I dont know. I must seem to listen to the same thing over and over again. (I dont but I guess you could see it that way...)
But I guess I am younger than most classical listeners and haven't had the opportunity to hear all the music that is out there, although I doubt I ever will.
I think I shall tell a little story for you and maybe it will give insight into why I listen to some things a lot:
Since I was maybe five or six years old, I have been hearing classical music, as my dad took a liking to some classical music. He had a period when all he listened to was Pavarotti! and then Yo Yo Ma, then the Berlin Philharmonic, then something completely different like Miles Davis!?! At the time I HATED this music.
When I was ten, I started taking voice lessons, and I was sooo annoyed when I couldn't sing high notes. So I began looking up "high notes" and high songs, and I came across "Der Holle Rache," I looked through the music we have on the computer and found it. So I found the CD it was on and listened to Sumi Jo singing Der Holle Rache, over and over again. That was my first real experience of classical music.
My mum started to get annoyed by me playing it so often, so I listened to the other songs on the CD (It was a collection, Ultimate Opera) and I started to love other songs, like "l'amour est un oiseau rebelle" from carmen, and "ombra mai fu" from Xerses.
Because I liked these songs I decided to look up the opera's they were from. The first opera I heard was Le Nozze Di Figaro, I had a copy of the libretto and I sat for two and a half hours listening to it. Then I looked up other mozart music, and not just his operas!
and that is the story of my life, when I heard new music and I liked it, I would look up the compeser's other works, and see if I had any in my CD or LP collection, then listen to it. And of course in opera, if there is a singer who I thought was very good, like I heard Simionato, I will look for other recordings of that artist, and in that way discover new music and it is the same with ensembles and orchestras, and the conductors who conducted them.

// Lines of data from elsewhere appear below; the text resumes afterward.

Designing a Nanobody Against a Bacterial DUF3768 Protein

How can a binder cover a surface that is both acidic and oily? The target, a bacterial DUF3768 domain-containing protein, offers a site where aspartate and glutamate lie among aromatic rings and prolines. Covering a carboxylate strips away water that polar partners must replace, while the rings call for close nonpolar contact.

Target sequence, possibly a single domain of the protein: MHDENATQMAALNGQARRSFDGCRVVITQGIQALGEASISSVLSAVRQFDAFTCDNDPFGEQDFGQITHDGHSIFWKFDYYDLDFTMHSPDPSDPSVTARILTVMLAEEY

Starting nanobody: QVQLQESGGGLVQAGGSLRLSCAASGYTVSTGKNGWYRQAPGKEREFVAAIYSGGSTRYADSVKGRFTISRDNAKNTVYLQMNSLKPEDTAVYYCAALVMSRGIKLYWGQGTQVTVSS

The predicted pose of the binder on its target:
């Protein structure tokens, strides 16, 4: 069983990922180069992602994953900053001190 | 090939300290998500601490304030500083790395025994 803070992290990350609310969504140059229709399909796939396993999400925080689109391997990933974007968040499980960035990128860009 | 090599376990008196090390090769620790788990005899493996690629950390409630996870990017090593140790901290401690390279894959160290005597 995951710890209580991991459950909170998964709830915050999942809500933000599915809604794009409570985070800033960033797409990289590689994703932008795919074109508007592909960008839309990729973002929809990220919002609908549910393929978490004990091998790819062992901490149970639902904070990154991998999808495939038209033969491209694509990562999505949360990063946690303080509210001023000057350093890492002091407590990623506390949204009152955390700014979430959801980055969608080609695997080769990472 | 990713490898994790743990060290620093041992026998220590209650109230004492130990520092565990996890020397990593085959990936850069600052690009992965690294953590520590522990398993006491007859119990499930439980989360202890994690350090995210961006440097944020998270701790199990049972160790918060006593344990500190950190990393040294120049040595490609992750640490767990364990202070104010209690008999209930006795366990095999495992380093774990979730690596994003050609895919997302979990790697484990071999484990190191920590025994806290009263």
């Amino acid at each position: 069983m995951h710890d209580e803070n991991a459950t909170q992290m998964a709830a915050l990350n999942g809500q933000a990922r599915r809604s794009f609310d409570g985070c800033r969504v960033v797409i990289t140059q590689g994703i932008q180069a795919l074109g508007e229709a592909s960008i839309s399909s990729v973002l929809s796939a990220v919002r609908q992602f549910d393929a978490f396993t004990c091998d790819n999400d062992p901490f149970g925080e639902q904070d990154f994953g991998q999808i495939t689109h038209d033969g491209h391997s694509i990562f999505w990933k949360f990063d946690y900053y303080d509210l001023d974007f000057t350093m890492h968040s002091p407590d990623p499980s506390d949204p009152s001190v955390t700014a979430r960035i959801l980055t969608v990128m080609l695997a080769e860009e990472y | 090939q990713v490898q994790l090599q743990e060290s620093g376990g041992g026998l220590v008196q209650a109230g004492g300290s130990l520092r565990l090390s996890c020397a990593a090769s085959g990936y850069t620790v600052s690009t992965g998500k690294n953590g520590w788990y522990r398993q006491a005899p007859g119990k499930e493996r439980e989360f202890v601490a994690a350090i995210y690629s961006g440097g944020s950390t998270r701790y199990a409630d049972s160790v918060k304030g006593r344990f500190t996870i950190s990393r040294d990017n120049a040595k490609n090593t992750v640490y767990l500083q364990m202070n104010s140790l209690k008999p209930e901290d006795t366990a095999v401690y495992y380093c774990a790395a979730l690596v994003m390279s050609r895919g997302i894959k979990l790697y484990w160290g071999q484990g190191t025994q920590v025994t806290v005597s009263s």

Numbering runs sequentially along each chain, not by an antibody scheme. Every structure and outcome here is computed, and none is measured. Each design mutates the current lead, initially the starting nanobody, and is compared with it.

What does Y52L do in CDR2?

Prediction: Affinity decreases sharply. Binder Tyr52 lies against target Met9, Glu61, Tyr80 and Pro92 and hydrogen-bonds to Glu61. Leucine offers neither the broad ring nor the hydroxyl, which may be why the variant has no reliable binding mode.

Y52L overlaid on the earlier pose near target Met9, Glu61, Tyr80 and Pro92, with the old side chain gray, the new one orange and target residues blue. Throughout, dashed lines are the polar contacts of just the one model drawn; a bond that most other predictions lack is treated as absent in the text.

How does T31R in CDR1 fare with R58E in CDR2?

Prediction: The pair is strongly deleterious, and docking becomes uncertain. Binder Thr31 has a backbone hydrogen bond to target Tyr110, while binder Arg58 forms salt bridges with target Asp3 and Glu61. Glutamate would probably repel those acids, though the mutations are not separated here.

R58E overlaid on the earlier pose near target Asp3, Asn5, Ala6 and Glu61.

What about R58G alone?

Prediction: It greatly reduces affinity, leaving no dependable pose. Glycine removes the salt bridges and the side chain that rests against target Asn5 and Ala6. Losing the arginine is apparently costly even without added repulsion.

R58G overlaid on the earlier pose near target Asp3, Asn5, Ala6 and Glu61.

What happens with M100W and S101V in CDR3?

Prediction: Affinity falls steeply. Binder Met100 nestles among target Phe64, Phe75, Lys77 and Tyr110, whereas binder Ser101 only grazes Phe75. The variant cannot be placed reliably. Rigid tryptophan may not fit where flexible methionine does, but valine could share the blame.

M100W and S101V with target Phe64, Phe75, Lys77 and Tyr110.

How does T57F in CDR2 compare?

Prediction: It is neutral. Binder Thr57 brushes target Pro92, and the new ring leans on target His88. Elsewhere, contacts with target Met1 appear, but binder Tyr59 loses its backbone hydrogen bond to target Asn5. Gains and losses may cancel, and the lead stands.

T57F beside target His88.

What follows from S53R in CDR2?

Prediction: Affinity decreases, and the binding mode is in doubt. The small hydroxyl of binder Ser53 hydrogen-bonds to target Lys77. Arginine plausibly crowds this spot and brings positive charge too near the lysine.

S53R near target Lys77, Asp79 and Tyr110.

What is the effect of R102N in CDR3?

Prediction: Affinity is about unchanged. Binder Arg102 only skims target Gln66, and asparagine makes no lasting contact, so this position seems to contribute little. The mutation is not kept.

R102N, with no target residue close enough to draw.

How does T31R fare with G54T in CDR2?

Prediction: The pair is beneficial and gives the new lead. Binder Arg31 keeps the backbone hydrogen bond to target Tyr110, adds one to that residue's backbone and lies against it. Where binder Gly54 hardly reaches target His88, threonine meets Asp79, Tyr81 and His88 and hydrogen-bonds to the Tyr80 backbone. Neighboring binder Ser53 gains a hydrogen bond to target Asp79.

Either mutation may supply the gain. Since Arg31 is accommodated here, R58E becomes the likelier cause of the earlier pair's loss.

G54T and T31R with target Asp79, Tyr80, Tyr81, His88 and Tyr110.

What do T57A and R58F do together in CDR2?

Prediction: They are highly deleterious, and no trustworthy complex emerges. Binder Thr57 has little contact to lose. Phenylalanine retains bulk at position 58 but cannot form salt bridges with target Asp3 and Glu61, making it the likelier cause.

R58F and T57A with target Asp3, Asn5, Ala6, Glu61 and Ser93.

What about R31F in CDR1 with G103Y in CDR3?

Then really famous works, like Beethovens 3rd, I will look them up, and listen to it. If I think they are good, I will buy them and listen to them more. And if someone recommends a piece, I will listen to it.

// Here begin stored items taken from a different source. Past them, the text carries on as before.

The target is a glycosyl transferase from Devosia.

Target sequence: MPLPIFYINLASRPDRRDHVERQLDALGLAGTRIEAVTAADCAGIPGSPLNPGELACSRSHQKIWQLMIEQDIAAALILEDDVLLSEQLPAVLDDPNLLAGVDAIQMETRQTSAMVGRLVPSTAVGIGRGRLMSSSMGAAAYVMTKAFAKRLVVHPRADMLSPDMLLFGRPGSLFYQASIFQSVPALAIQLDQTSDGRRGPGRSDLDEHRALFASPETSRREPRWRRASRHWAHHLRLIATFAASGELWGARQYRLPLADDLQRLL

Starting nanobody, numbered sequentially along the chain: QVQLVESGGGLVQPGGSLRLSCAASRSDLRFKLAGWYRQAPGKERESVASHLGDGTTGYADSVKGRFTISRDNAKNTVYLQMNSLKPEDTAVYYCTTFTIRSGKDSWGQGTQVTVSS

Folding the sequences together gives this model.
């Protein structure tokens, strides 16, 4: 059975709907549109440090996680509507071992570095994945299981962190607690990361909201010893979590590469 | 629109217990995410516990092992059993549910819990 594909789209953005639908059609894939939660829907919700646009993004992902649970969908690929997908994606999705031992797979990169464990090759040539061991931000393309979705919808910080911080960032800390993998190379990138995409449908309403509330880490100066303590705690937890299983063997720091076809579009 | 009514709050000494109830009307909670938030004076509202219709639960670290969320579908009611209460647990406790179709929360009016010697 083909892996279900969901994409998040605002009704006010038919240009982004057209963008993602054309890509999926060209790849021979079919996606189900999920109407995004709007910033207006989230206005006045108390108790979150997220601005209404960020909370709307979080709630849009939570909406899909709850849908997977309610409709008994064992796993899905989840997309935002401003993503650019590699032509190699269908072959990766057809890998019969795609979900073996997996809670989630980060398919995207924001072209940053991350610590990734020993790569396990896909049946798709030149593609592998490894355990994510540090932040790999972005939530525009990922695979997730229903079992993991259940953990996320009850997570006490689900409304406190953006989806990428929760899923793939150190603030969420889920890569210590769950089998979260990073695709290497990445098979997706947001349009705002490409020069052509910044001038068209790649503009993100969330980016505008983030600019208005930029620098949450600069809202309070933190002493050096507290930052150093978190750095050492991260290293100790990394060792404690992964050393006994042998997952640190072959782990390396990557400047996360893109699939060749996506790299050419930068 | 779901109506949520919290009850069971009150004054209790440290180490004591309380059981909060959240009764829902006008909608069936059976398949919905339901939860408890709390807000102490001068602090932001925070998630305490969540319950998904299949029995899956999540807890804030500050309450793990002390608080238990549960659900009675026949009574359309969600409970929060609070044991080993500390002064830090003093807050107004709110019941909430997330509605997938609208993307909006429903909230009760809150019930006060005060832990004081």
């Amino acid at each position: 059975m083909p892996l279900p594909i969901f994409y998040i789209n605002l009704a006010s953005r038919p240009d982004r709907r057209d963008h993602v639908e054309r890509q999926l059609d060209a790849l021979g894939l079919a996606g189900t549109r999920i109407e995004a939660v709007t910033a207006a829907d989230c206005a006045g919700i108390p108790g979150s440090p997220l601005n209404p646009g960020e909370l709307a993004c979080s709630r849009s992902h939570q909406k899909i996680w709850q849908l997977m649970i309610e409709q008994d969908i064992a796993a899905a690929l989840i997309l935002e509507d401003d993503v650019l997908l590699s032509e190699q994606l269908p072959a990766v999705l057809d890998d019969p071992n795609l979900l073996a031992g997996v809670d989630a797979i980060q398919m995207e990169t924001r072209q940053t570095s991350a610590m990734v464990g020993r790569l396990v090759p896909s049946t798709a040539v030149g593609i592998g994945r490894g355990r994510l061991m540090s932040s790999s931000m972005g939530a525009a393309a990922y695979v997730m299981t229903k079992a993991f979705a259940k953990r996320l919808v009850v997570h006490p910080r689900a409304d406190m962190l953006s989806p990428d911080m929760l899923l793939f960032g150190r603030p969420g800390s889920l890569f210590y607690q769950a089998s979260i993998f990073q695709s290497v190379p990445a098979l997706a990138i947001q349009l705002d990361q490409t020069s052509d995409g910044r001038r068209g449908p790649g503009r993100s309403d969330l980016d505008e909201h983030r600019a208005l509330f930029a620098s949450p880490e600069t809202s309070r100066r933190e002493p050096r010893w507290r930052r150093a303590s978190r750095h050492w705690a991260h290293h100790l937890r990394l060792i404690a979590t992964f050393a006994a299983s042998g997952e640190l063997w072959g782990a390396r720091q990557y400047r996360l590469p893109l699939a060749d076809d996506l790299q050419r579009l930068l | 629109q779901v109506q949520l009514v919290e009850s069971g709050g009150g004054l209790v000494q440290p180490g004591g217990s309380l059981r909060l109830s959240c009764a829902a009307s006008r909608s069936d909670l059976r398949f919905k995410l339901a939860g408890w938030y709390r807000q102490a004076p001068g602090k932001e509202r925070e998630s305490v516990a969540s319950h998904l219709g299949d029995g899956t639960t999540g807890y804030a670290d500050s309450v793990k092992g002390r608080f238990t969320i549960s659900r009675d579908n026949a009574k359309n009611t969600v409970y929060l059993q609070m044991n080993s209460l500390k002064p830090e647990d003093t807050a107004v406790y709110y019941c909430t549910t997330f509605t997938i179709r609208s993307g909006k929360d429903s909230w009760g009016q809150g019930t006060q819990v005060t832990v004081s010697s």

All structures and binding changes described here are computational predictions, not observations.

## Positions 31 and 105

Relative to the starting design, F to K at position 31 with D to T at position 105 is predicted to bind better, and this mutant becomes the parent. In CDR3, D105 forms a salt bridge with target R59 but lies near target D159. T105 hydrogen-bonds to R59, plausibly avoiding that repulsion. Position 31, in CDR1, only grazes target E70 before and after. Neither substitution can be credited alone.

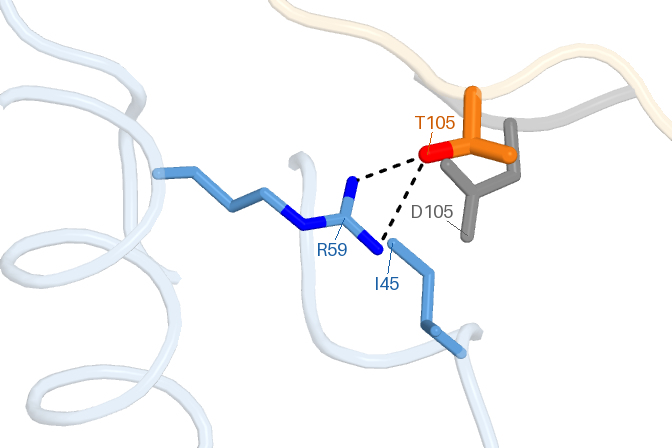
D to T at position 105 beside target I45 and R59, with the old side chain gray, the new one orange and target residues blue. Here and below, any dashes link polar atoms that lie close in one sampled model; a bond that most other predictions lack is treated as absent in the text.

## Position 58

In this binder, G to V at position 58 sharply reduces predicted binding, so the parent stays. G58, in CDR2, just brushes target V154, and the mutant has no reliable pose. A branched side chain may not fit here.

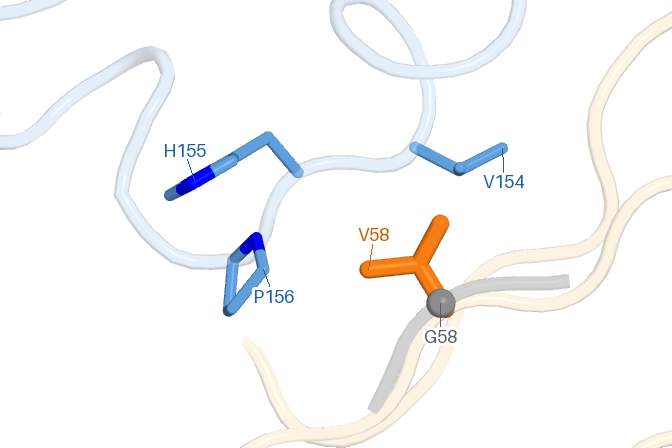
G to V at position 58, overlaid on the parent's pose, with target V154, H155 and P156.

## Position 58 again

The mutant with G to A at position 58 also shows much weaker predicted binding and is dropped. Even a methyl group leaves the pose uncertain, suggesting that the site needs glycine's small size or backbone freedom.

But I only ever listen to a piece more than once, if I liked it the first time I heard it, or if I want to compare it to something else.

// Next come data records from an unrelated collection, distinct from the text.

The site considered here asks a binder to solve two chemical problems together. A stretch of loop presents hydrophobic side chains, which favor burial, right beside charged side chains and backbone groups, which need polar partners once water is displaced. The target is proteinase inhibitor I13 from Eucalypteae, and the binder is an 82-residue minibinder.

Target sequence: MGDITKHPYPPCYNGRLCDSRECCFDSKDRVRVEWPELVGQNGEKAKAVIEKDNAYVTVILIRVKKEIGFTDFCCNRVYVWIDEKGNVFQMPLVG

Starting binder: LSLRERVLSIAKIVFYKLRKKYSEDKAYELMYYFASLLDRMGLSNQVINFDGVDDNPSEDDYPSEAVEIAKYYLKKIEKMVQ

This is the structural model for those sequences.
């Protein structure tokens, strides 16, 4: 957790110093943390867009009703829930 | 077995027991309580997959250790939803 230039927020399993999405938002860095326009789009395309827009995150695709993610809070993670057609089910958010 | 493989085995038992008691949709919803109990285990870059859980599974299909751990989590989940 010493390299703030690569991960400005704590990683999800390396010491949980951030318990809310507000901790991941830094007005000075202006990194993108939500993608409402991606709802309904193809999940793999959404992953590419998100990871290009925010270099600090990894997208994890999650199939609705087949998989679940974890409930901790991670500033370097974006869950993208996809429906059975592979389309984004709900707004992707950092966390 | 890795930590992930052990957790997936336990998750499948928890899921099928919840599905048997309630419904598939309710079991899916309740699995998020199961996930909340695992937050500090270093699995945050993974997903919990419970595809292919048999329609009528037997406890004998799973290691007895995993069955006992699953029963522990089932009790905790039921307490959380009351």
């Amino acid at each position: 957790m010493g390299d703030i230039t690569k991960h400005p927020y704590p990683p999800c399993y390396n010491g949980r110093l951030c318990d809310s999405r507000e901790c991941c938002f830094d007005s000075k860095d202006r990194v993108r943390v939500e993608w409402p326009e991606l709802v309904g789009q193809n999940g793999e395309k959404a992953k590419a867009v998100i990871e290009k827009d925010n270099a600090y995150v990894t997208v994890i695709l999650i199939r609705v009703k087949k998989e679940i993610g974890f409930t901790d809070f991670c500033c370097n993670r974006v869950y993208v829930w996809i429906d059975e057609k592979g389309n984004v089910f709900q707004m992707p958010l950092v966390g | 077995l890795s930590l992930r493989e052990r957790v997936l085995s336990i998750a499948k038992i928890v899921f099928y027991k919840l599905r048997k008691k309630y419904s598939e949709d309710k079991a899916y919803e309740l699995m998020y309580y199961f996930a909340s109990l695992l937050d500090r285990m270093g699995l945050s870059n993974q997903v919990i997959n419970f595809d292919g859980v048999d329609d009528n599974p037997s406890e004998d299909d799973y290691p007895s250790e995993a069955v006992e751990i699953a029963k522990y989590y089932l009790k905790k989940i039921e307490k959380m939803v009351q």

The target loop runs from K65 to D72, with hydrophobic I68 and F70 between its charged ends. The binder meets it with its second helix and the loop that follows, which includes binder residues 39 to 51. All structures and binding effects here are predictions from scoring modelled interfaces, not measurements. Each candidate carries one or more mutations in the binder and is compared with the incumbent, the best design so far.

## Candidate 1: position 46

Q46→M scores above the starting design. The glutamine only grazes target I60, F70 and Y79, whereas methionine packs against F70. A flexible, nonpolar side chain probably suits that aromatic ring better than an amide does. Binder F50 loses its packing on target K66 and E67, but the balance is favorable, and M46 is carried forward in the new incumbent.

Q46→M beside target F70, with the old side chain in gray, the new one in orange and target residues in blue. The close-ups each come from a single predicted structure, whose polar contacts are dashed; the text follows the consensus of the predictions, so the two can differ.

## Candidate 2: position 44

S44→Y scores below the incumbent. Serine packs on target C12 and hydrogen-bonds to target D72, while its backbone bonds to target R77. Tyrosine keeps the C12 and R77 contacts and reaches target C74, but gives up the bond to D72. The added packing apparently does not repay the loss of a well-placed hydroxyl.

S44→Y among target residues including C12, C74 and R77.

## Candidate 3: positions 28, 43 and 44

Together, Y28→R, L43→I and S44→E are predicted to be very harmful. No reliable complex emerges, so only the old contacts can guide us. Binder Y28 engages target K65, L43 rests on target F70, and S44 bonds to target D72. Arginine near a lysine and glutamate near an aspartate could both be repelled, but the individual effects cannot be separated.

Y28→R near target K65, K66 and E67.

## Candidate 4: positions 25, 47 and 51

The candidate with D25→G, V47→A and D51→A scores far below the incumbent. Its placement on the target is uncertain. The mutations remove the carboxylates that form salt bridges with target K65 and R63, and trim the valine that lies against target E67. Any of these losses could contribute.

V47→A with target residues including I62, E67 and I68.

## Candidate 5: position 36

There are people who listen to the same pieces over and over, because they know that they like that, and that they are unwilling to look up new music. Maybe they are just not that interested in classical music?
To the Duchess:
They type like that, not because they are idiots, but because it is how they write in a non-formal situation. Like in mobile texts and online conversations. It is annoying, especially when they make up abbreviations for words that you don't understand, but surely you understood, 4 meaning for?
It does really really really annoy me though, when people are so "miseducated" that they cant even spell the composer or the instrument or title of the piece correctly. Like : how old was Mowsart when he died?
EDIT:
I think some people are really interested in hearing new music, but most are not. A friend of mine asked if I had any "classic rock" on my ipod, I said yes, so they go through all my songs until they get to Bohemian Rhapsody. (which is a good song but to me as overdone as Canon in D!) I suggest a song and they listen to it for a few seconds, then change it back to bohemian rhapsody. (I think I suggested Tangerine by Led Zeppelin, not that that is important!)
To IceXBeam -
Not every can play Fur Elise, in fact very few people can play more than the first few bars. At my school, it has been banned because teachers were so sick of the first few bars.